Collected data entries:
____

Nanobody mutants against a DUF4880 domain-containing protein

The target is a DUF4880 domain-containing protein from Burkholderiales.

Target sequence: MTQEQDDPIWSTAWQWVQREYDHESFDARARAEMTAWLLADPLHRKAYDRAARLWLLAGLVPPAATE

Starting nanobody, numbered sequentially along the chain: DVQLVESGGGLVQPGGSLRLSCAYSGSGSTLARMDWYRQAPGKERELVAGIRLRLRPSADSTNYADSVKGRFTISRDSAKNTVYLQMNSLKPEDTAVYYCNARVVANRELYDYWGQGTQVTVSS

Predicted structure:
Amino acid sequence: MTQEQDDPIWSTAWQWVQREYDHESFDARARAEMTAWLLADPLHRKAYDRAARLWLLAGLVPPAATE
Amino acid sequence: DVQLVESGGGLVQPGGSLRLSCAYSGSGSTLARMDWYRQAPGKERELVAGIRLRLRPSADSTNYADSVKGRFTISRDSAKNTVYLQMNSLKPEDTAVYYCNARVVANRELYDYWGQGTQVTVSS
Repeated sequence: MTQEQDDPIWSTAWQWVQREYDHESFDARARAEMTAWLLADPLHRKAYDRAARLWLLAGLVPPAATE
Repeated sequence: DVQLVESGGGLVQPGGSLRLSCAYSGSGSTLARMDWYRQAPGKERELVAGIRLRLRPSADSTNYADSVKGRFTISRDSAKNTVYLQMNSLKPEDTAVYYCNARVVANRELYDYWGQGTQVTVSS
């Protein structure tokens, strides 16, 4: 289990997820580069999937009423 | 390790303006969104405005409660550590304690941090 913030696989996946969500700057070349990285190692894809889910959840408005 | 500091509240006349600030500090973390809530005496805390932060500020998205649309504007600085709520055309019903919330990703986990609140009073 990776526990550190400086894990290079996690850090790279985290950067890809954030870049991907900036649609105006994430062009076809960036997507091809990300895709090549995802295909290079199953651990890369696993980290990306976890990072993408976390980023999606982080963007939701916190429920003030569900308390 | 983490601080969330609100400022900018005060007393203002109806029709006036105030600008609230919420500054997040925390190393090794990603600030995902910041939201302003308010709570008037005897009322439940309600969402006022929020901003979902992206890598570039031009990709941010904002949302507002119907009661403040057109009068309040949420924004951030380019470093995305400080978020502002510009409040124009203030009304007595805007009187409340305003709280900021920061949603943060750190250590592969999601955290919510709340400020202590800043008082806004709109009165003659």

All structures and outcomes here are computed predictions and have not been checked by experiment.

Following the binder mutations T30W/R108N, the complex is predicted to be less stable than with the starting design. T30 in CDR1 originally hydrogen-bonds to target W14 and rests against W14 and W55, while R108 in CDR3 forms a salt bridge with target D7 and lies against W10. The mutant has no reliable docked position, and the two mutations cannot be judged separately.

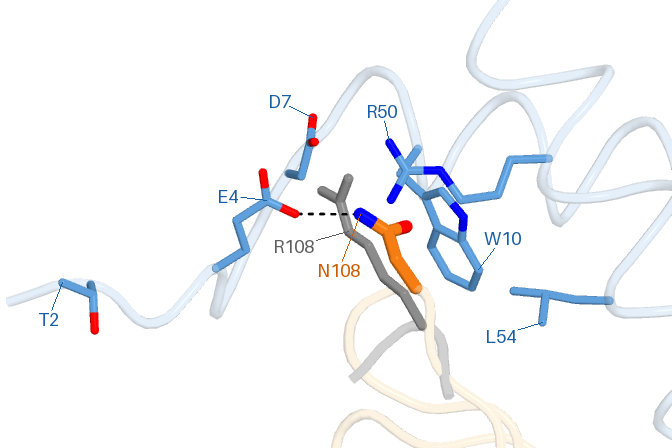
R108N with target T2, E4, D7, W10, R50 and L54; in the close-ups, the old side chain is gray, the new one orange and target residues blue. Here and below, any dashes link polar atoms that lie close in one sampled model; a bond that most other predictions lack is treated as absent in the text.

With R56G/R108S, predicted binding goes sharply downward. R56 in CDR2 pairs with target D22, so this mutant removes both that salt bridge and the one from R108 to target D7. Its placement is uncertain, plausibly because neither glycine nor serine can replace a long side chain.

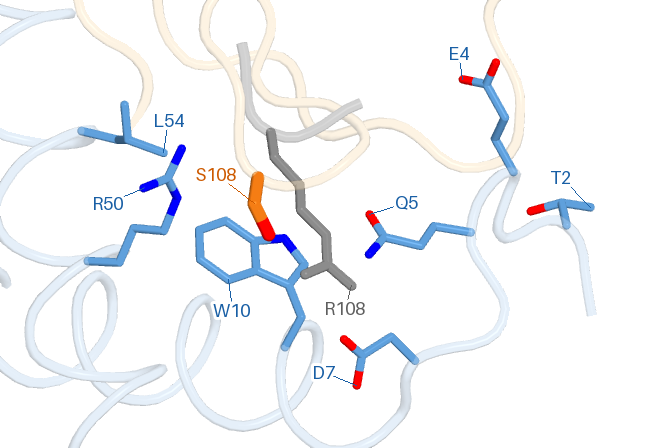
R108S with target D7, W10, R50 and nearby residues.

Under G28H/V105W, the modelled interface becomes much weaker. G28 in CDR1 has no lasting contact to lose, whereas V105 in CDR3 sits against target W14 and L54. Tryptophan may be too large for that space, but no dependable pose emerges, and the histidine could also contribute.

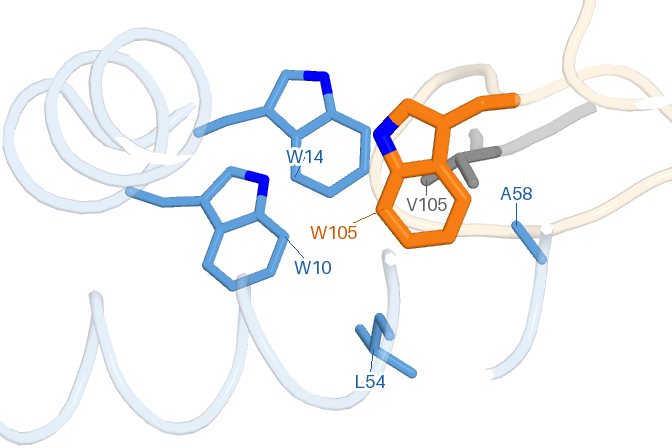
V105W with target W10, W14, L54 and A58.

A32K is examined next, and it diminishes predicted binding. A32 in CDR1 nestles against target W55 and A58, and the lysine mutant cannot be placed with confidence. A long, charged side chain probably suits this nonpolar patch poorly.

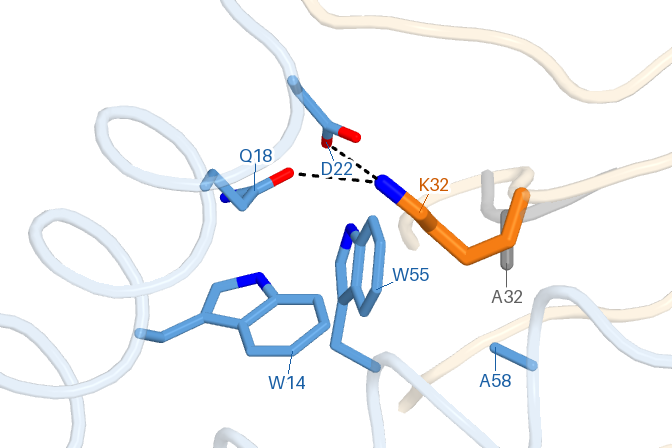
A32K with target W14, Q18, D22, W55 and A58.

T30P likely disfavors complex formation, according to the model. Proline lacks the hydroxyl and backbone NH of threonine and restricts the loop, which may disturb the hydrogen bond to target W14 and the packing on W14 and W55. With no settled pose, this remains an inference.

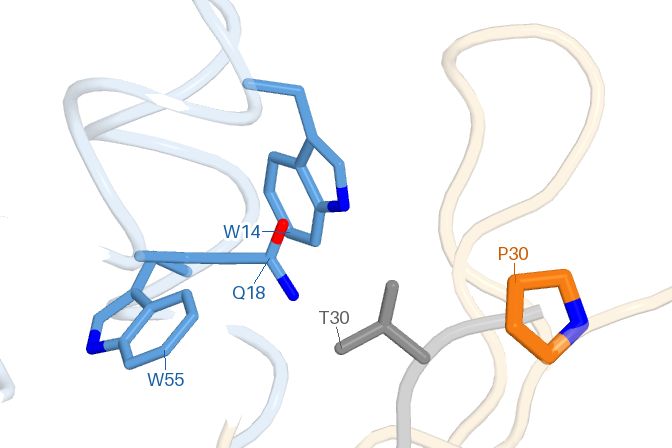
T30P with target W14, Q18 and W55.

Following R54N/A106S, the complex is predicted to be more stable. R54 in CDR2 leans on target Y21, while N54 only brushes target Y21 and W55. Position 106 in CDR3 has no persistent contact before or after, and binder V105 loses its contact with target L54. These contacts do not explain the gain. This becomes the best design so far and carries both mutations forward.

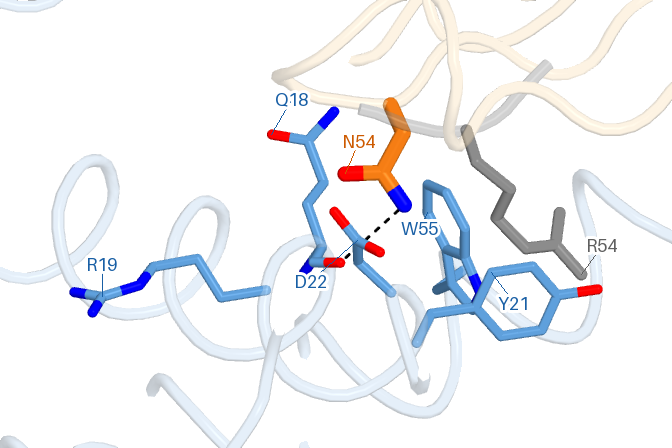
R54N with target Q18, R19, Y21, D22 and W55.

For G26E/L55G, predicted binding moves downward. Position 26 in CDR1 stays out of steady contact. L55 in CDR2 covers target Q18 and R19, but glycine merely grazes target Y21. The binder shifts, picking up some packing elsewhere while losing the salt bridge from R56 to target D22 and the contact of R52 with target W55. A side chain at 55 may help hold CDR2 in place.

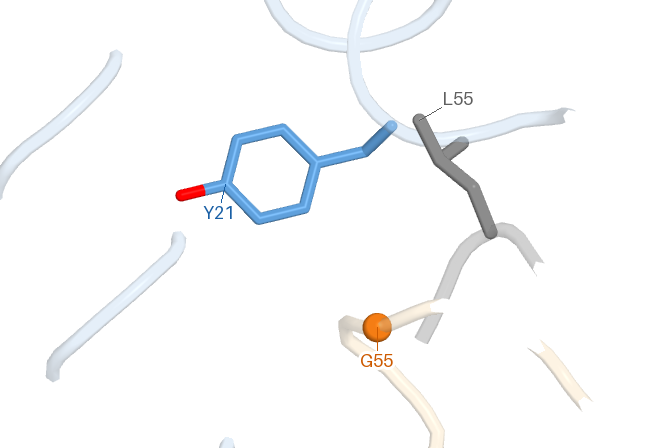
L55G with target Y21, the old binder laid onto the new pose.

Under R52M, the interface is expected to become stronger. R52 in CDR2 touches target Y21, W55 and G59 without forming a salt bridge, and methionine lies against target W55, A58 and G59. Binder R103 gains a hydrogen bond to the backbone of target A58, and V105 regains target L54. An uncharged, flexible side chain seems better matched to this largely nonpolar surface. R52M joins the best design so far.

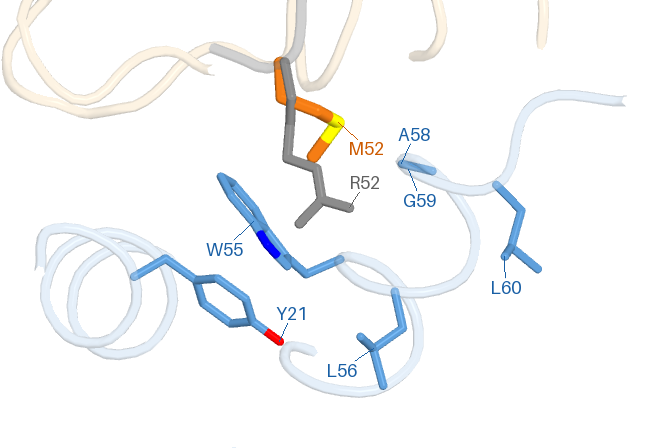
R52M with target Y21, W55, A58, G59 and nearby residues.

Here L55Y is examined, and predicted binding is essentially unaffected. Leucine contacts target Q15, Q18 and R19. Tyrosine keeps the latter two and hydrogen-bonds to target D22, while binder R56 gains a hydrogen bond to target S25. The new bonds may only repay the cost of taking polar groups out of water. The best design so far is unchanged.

____

◆ What the exercise asks ◆
Across the entries, how many lines contain "DVQLVESGGGLVQPGGSLRLSCAYSGSGSTLARMDWYRQAPGKERELVAGIRLRLRPSADSTNYADSVKGRFTISRDSAKNTVYLQMNSLKPEDTAVYYCNARVVANRELYDYWGQGTQVTVSS"? Reply with the number only.

◆ Exercise solution ◆
3